Assignment -
Write out exactly the lines from the start of the entries through the one that contains "Folding the sequences", including both.

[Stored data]
>>

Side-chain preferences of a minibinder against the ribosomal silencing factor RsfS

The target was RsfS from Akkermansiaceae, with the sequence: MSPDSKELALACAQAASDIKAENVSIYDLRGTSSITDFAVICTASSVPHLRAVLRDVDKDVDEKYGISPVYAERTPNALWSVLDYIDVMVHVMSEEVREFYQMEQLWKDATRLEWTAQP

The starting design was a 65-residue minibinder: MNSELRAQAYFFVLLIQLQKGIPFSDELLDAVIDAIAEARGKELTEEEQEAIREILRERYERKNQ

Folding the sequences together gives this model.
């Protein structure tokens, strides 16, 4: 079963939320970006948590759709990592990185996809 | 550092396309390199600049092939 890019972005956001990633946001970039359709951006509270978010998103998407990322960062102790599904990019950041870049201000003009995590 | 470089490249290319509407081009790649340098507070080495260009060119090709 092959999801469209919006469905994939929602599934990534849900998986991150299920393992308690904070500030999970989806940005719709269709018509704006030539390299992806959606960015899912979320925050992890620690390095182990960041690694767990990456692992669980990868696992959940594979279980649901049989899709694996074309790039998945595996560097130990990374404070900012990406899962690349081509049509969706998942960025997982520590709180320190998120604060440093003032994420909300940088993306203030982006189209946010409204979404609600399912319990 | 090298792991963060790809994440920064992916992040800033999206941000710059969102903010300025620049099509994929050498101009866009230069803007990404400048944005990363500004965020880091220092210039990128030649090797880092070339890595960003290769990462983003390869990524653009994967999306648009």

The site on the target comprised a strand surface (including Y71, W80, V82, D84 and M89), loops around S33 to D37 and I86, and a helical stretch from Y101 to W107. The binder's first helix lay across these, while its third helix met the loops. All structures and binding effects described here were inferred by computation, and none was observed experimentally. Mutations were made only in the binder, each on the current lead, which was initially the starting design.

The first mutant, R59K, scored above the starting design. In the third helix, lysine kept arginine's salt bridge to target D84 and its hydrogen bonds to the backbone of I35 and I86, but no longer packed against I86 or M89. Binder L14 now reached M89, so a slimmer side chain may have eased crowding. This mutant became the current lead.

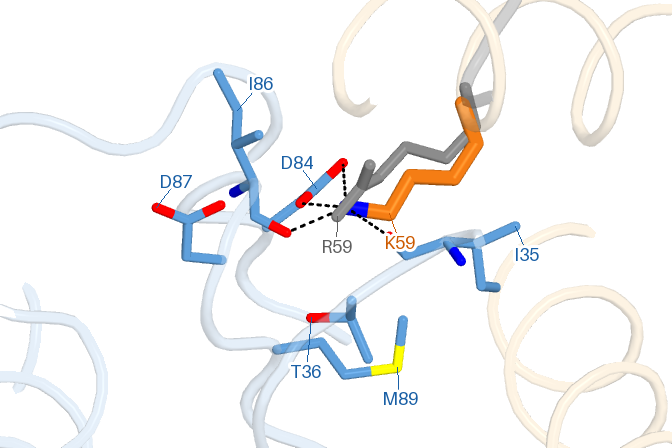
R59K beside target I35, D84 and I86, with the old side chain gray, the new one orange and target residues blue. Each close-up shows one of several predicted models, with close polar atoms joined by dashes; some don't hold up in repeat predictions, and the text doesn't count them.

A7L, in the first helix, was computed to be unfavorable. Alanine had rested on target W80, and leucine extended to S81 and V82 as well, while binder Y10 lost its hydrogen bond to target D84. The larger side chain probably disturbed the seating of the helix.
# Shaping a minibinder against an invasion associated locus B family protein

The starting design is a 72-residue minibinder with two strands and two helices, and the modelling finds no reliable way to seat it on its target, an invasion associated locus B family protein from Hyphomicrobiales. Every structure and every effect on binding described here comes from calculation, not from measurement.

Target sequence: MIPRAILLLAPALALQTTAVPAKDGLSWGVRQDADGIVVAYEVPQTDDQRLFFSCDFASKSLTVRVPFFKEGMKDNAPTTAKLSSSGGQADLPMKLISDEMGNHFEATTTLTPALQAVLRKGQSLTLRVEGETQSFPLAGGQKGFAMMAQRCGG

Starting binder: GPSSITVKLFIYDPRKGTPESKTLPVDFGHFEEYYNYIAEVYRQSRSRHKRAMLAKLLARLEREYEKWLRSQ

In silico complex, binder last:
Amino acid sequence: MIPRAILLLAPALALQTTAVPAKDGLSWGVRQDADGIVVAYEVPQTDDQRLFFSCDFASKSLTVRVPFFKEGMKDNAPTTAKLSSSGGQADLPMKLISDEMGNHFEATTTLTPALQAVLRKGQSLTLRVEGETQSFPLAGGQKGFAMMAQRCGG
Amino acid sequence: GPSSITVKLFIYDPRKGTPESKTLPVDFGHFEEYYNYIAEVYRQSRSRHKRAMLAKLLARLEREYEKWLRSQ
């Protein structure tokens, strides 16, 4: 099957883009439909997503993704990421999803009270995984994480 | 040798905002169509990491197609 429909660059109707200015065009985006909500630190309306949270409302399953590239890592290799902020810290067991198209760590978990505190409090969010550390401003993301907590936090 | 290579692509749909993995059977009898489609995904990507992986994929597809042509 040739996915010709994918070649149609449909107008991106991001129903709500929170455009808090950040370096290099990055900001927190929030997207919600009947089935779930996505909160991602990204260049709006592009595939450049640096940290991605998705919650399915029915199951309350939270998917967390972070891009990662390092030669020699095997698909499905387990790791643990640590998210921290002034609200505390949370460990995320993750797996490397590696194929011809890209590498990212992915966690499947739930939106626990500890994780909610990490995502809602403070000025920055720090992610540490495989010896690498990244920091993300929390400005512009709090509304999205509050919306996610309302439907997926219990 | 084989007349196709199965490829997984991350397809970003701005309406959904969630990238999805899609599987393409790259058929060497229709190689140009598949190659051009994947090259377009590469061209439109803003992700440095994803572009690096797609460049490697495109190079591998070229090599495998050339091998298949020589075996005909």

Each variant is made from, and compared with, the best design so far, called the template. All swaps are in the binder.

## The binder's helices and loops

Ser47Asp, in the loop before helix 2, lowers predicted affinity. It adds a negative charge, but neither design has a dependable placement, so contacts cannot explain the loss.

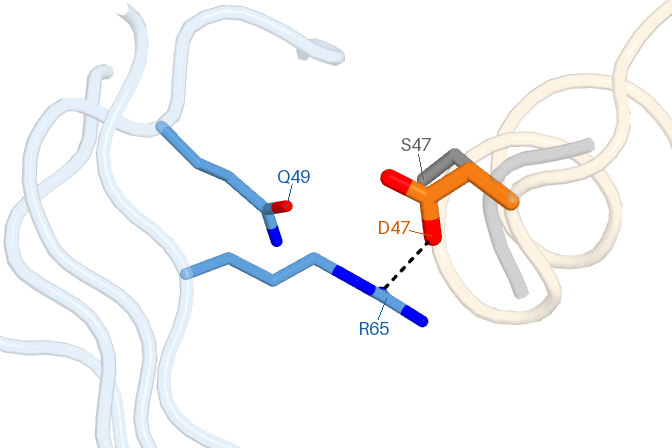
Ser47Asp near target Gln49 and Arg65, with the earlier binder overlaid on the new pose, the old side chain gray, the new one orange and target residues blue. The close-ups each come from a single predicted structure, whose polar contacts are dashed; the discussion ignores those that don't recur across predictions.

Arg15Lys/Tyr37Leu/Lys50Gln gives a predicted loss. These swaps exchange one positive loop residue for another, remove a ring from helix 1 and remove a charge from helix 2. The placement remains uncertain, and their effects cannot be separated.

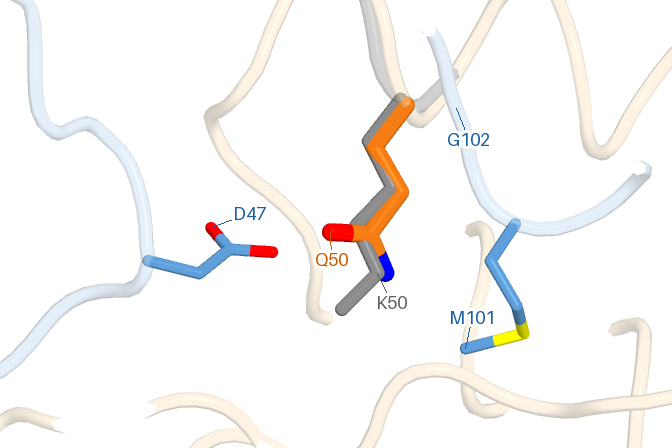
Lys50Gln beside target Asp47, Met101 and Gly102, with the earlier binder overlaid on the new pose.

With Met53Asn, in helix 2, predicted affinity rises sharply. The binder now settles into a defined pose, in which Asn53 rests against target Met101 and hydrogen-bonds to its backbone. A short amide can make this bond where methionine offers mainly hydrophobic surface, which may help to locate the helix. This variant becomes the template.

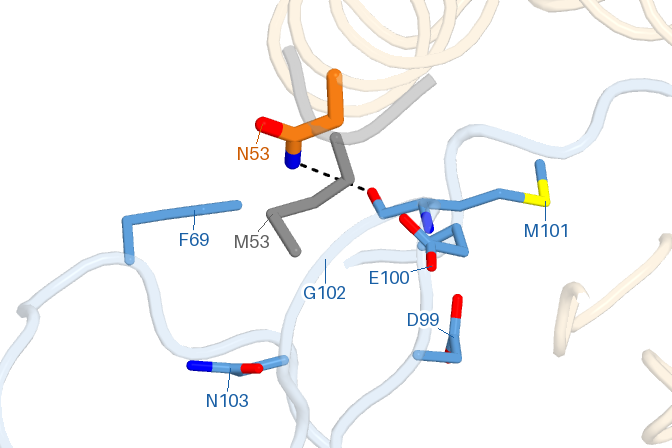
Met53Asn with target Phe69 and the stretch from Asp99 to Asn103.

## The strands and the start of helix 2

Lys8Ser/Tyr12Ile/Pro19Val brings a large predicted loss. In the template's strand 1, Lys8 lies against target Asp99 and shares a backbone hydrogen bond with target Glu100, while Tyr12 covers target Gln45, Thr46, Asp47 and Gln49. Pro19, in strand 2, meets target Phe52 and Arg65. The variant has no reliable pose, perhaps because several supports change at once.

<<

Response to the task -
Side-chain preferences of a minibinder against the ribosomal silencing factor RsfS

The target was RsfS from Akkermansiaceae, with the sequence: MSPDSKELALACAQAASDIKAENVSIYDLRGTSSITDFAVICTASSVPHLRAVLRDVDKDVDEKYGISPVYAERTPNALWSVLDYIDVMVHVMSEEVREFYQMEQLWKDATRLEWTAQP

The starting design was a 65-residue minibinder: MNSELRAQAYFFVLLIQLQKGIPFSDELLDAVIDAIAEARGKELTEEEQEAIREILRERYERKNQ

Folding the sequences together gives this model.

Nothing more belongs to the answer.